7) PLEASE keep your speaking contributions BRIEF – perhaps 2 to 3 minutes max, 2 to 3 times per night. Our goal is for everyone on the call to have an opportunity to speak and participate and not just hearing from a few, talkative people. To delve deeper into your personal situation we highly recommend that every person going through the "Life Crisis" of divorce spend some quality, one on one time with a therapist, divorce coach, or other understanding professional. NOTE: We do encourage you to use the CHAT feature of Zoom to discuss some of your feelings that we don’t have time for during the meeting.
8) We are an EMOTIONAL SUPPORT GROUP – meaning we do NOT discuss Legal or Financial issues. There are NO lawyers on our SDR Leadership Team and we don’t want to risk spreading bad legal advice and causing harm. However, you can ask about these things from your fellow group participants on our SDR WhatsApp Chat Group.
9) Honor your fellow group participants and the healing journey they are on (even though it may be quite different than yours) and remember to keep what is said in our meetings strictly confidential.
SPECIAL NOTES:
* We reserve the right to exclude from our group any member that has shown inappropriate behavior, expressed threats or derogatory remarks to any other group member, or has in some way broken our Participation Guidelines.

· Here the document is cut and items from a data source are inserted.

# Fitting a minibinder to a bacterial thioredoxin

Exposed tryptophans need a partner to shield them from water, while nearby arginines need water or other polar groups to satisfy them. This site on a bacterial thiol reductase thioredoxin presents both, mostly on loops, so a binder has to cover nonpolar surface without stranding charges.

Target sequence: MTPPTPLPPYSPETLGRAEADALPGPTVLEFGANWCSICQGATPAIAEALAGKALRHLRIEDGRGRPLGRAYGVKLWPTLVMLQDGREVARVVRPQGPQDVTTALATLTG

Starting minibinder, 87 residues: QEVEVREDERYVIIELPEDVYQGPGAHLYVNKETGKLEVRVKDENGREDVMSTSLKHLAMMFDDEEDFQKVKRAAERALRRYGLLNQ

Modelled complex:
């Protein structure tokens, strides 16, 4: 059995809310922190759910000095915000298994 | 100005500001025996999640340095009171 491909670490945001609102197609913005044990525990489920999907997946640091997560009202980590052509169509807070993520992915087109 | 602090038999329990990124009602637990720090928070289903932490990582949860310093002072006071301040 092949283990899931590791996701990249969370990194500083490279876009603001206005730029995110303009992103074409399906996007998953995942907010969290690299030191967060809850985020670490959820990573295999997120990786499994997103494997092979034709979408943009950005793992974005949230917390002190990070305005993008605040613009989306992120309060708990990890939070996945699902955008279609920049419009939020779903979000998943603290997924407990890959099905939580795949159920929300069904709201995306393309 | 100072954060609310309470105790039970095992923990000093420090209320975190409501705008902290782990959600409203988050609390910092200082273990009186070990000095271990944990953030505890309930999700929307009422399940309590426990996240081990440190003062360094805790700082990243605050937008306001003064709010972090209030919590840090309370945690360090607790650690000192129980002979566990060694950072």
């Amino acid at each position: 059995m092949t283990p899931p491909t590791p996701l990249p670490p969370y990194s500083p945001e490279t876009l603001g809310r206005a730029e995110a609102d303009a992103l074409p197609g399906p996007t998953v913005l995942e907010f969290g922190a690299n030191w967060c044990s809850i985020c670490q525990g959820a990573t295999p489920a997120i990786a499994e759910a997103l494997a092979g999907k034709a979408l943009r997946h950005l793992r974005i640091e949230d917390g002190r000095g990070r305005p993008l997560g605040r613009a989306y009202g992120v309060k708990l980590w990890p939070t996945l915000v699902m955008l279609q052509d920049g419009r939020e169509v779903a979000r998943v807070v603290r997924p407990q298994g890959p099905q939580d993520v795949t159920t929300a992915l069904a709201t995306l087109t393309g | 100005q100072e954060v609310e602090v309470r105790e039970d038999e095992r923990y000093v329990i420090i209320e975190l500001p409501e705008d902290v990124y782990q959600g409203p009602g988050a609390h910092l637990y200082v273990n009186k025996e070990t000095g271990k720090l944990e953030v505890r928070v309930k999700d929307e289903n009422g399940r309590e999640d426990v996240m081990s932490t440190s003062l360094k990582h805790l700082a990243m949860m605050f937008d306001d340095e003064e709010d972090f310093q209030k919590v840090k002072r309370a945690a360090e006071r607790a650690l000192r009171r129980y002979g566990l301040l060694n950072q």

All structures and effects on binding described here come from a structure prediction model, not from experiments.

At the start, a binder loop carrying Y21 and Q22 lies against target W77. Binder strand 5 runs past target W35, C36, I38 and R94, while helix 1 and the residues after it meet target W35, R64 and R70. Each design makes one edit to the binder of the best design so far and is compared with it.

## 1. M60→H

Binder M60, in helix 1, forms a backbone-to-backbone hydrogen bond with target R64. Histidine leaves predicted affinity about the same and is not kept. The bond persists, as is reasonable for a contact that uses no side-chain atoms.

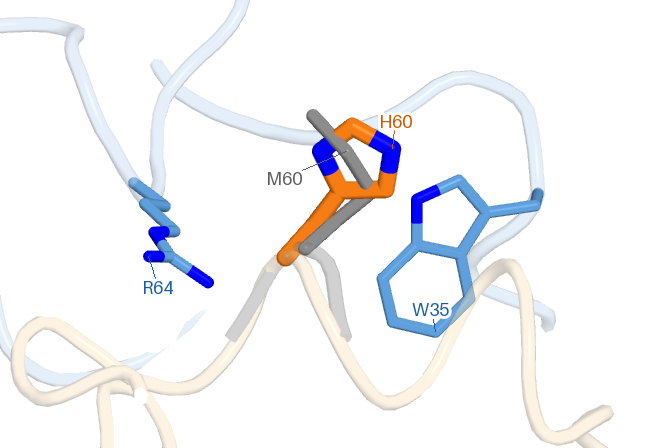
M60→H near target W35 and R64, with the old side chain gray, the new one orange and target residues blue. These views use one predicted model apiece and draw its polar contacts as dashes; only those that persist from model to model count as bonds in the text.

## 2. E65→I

This decision will be made by the Facilitator(s) present at the time of the infraction and if challenged will be voted upon by the 6 members of our Leadership Team. NOTE: This has been an extremely rare event – but people have been known to lose control of themselves when going through the devastation of divorce and their world collapsing around them. This disclaimer is here simply to protect the majority of our group participants.
* We do welcome all viewpoints – however, if we disagree with something you say it’s because we have more knowledge and experience concerning the subject and we want to make sure the best possible advice / info is communicated to those in attendance. We aren’t trying to put you down – or make you feel bad – or act superior to you. It’s simply a matter of getting the best info presented and then people are free to choose whatever route they want to take. Also, our role when facilitating is to keep things on topic, moving along and hopefully helpful to most of the people in attendance. So if we cut you off and say it’s time to move on (or we have gotten off topic) PLEASE do not take it personally! We’re simply trying to cover as much material as we can in our short timeframe.
THANK YOU for understanding and respecting the needs of everyone in our group!